Philip Kenney is a practicing psychotherapist in Portland, Oregon. He did his post-graduate work in British Object Relations at the Washington D.C. School of Psychiatry and has taught Self Psychology as part of his private practice. A long time meditator and poet, Mr. Kenney is the author of the novel, Radiance, and a collection of poetry, Where Roses Bloom. He strives to bring together the worlds of psychology, creativity and spirituality in his work and is the author of a new book on those subjects entitled, The Writer's Crucible: Meditations on Emotion, Being and Creativity.


I am the most unlikely of writers. It wasn't until I was a senior in high school that I even learned how to read. A talented teacher, named Warren Allen Smith taught me that words mean something. That was news to me. Mr. Smith brought books to life. One day he stumbled into the classroom impersonating a drunken William Faulkner, fell into a chair and invited us to ask him anything about The Sound and The Fury. I was hooked. Four years later I left college with a degree in American Literature.

But I still considered my self a reader, not a writer. It was many years later, having become a psychotherapist that a strange thing happened. In the midst of a moderate bout with depression I began an experiment with Prozac. Partly out of professional curiosity and partly out of desperation I grasped for the little pill taking the country by storm. The experiment didn't go well. Eight weeks in I abandoned the project feeling slightly worse for the effort.

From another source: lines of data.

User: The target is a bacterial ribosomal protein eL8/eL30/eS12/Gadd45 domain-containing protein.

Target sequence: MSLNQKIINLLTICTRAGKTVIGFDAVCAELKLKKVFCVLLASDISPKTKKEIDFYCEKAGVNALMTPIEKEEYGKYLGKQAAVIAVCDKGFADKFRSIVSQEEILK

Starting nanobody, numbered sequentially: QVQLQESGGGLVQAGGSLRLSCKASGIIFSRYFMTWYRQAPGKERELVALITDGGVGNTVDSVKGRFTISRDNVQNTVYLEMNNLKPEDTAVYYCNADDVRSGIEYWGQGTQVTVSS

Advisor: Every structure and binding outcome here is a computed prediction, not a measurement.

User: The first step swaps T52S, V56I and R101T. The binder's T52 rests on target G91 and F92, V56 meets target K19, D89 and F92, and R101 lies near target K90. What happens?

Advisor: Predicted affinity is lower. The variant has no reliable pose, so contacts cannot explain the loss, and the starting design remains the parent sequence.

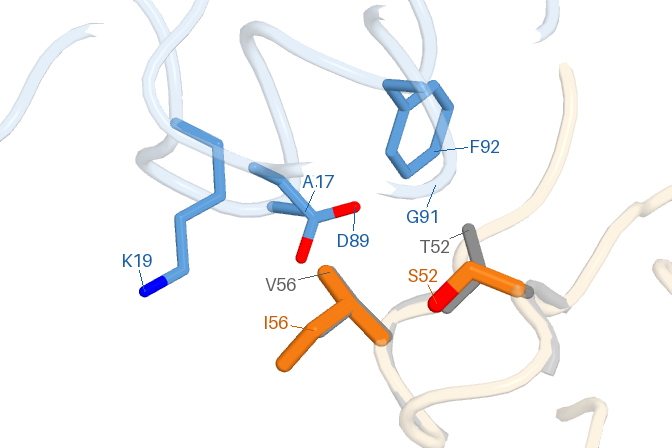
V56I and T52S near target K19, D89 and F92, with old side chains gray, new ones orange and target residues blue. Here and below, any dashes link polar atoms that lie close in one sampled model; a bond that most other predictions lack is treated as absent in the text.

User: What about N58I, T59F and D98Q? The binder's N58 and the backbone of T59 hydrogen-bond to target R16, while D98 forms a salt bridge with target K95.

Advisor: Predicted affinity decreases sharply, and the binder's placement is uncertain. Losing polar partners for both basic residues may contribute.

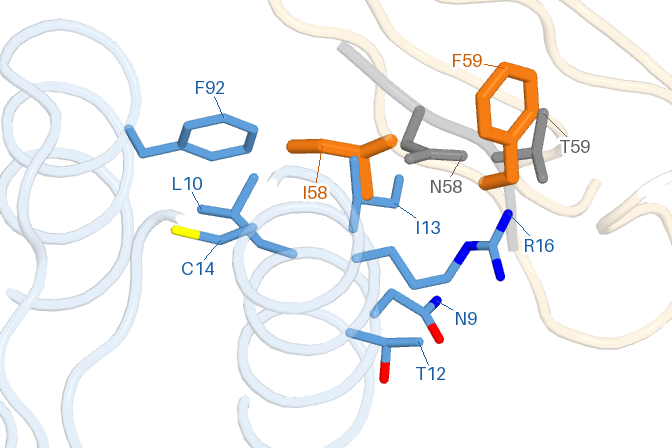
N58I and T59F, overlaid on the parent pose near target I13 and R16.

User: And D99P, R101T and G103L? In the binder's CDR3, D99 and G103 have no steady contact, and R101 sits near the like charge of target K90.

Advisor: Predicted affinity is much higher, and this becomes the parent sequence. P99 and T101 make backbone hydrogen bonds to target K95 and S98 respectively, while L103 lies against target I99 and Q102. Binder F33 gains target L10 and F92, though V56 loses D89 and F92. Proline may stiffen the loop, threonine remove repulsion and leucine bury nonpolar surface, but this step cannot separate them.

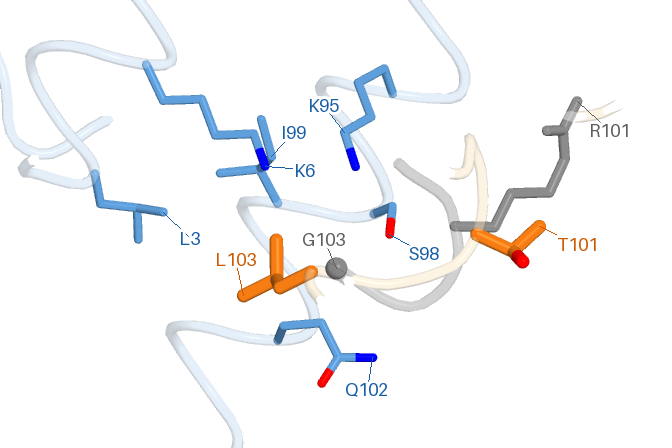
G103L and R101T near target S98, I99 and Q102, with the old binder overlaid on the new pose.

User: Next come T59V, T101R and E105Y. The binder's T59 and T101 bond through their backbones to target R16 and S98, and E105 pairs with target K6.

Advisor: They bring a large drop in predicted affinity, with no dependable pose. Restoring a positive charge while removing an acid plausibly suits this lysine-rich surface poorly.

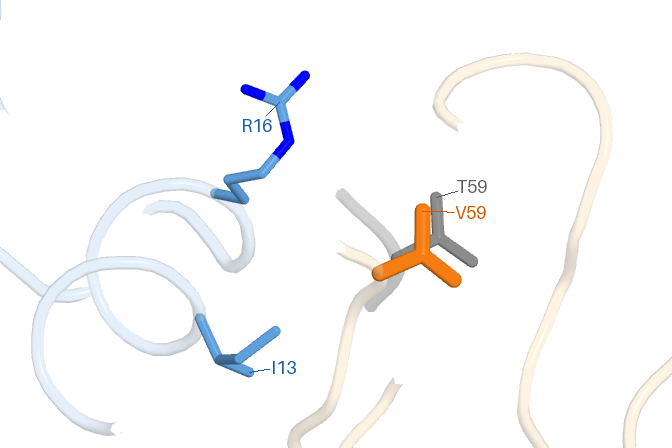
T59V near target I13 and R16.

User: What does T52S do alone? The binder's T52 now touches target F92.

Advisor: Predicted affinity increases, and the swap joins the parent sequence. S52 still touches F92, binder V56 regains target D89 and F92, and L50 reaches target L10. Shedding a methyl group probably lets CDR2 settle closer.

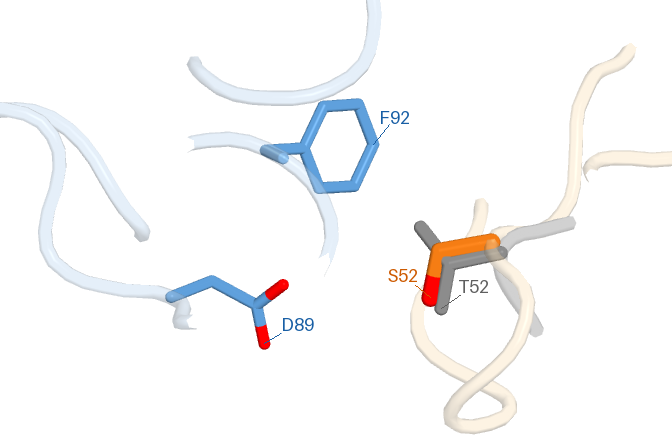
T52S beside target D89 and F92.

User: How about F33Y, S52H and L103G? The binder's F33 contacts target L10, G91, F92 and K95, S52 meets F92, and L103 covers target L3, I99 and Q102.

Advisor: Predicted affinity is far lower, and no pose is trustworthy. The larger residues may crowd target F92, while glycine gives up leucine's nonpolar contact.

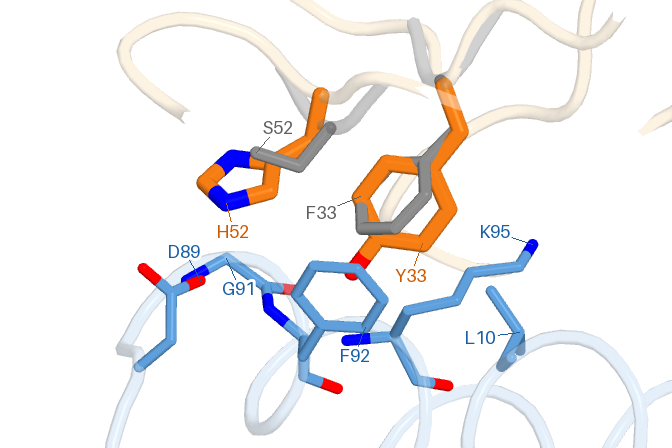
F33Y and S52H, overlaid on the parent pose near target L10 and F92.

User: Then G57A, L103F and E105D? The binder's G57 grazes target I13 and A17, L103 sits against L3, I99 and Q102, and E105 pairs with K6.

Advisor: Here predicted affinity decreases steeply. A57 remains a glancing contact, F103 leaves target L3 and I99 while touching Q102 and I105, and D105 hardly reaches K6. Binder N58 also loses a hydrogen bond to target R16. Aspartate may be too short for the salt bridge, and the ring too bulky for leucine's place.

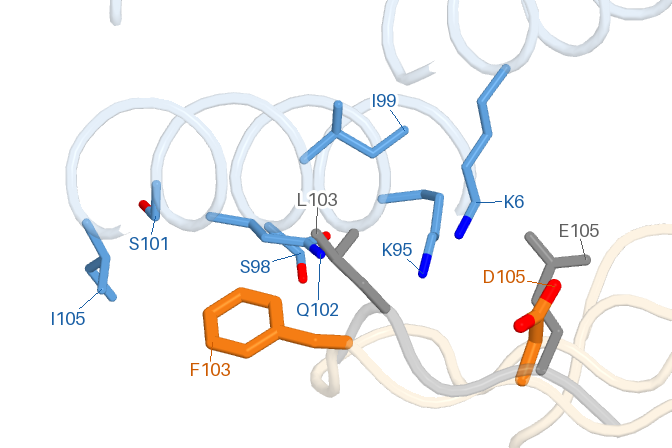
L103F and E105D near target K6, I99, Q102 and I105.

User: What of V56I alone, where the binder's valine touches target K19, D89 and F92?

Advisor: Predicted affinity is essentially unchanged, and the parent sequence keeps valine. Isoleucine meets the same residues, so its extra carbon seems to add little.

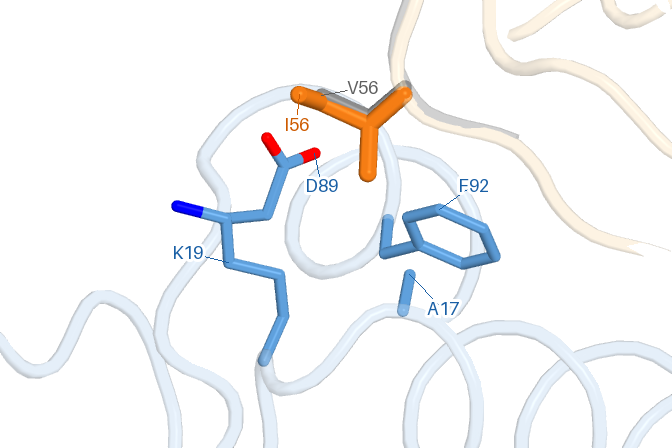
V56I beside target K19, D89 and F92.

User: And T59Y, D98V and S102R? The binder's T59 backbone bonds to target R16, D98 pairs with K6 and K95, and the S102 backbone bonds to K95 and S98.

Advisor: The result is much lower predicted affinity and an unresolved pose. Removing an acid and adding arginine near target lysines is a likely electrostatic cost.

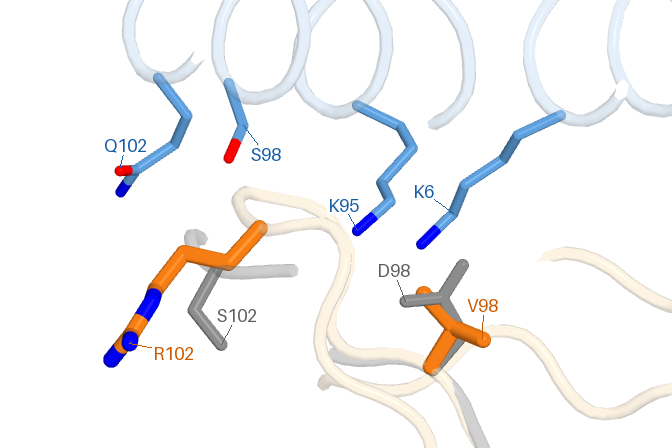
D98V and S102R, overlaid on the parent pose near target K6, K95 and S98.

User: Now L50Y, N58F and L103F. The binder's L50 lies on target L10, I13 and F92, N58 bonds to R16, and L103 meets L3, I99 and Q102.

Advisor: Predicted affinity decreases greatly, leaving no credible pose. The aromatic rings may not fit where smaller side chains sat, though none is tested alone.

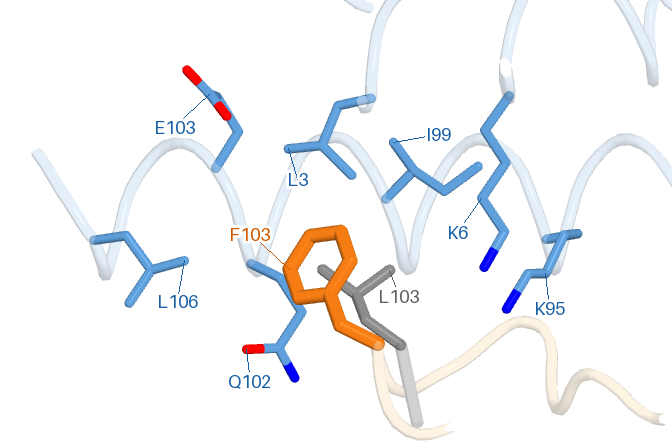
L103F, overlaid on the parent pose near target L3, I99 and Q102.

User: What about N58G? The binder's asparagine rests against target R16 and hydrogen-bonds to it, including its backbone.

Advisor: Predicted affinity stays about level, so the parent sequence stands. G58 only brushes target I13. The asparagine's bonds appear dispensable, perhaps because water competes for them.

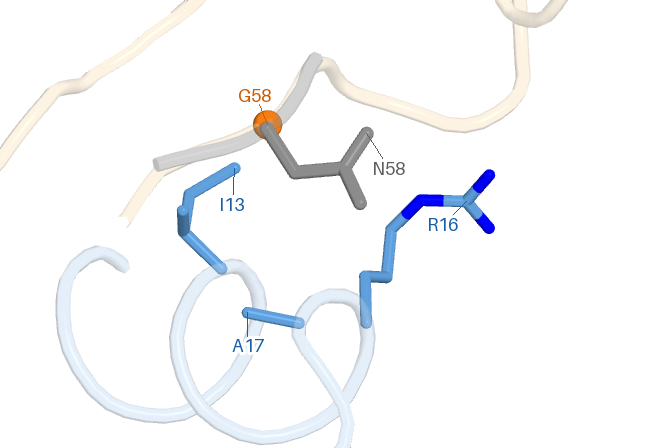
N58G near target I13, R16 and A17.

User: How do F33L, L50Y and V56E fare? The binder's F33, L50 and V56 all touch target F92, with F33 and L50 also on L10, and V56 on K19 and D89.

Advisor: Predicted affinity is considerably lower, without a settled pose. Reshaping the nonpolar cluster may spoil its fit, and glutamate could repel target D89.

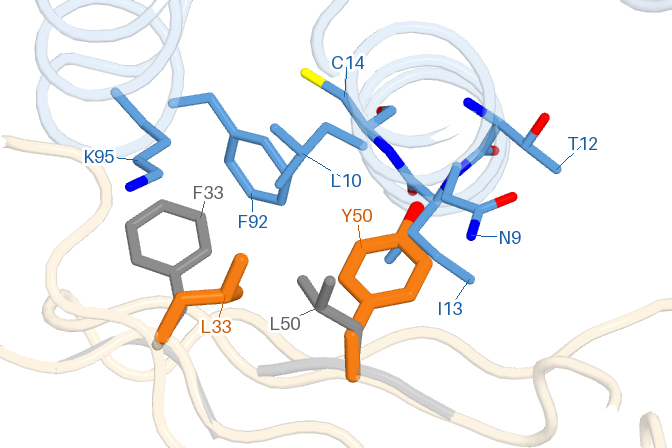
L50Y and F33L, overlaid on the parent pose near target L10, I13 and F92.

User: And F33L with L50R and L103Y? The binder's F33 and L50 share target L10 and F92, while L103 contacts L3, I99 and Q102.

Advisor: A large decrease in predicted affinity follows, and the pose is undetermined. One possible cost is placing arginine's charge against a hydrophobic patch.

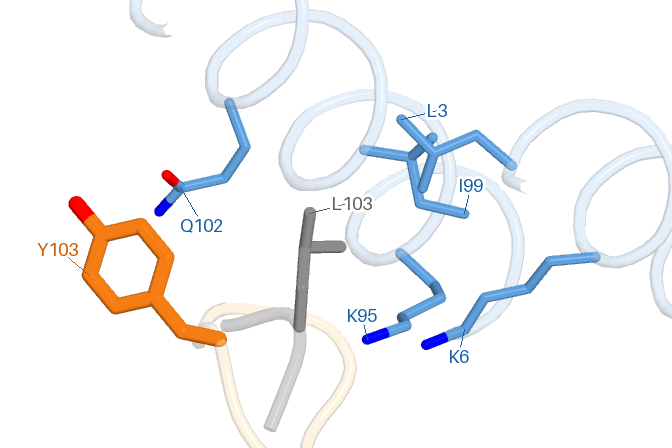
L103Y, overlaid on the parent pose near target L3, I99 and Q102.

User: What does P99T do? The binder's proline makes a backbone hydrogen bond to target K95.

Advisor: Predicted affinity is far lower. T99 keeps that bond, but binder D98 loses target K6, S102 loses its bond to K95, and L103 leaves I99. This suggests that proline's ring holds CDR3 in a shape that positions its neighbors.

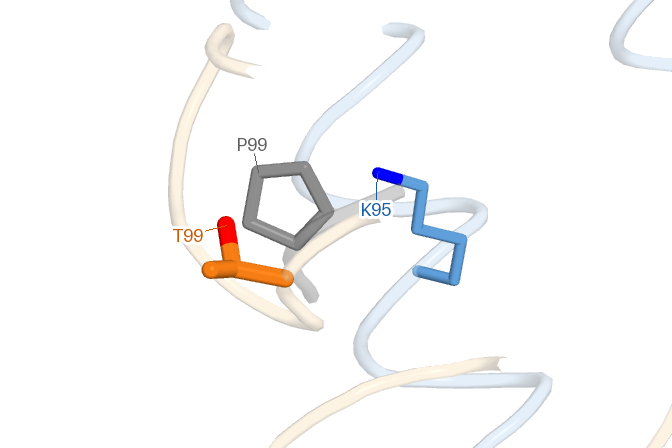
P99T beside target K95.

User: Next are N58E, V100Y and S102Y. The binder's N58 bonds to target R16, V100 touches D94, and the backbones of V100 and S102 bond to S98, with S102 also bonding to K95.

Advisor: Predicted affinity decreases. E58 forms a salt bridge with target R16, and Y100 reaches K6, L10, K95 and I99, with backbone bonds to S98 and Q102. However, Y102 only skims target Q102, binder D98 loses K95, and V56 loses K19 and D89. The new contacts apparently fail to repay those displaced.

The next two weeks were miserable. Depression of a far more despairing nature occupied my psyche and seemed like a squatter intent on setting up permanent residence. On the 18th day post Prozac, I woke to a beautiful spring morning with anxiety flooding my body. Before I could do much of anything to combat it, I noticed something else was tagging along: a poem. Don't ask me why, but I wrote that poem down right away. It was wonderful and awful.

As fate would have it, I discovered William Stafford a short time later. He said two things that changed everything—then he sent me on my way. Thing one: write a poem every morning. Thing two: listen for threads of inspiration. I did both. I wrote a poem every morning for ten years. This was not a chore. It soon became play, though most of the daily poems were as bad as the first. Listening, I soon realized came easy having been trained in the art of free association by Herr Freud.

A few years have passed and I find I have written two novels, four books of poetry, many essays on all sorts of things, and now a non-fiction book on writing. And honestly, I barely remember doing any of it. Warren Allen Smith wrote five books after turning 80! But truly, there isn't anything special about me or Mr. Smith. It's really about showing up. Because there is something very special about being taken by the creative spirit and surrendering to its wishes.

My best writing comes from a place I cannot locate. It often comes unbidden at 3am or while putting out the cat food. This is what I love. The mystery, the surprise that must be put to paper quickly before it disappears. I don't understand what happens, and I like it that way because over and over it convinces me of a source within that is fresh, fertile and free.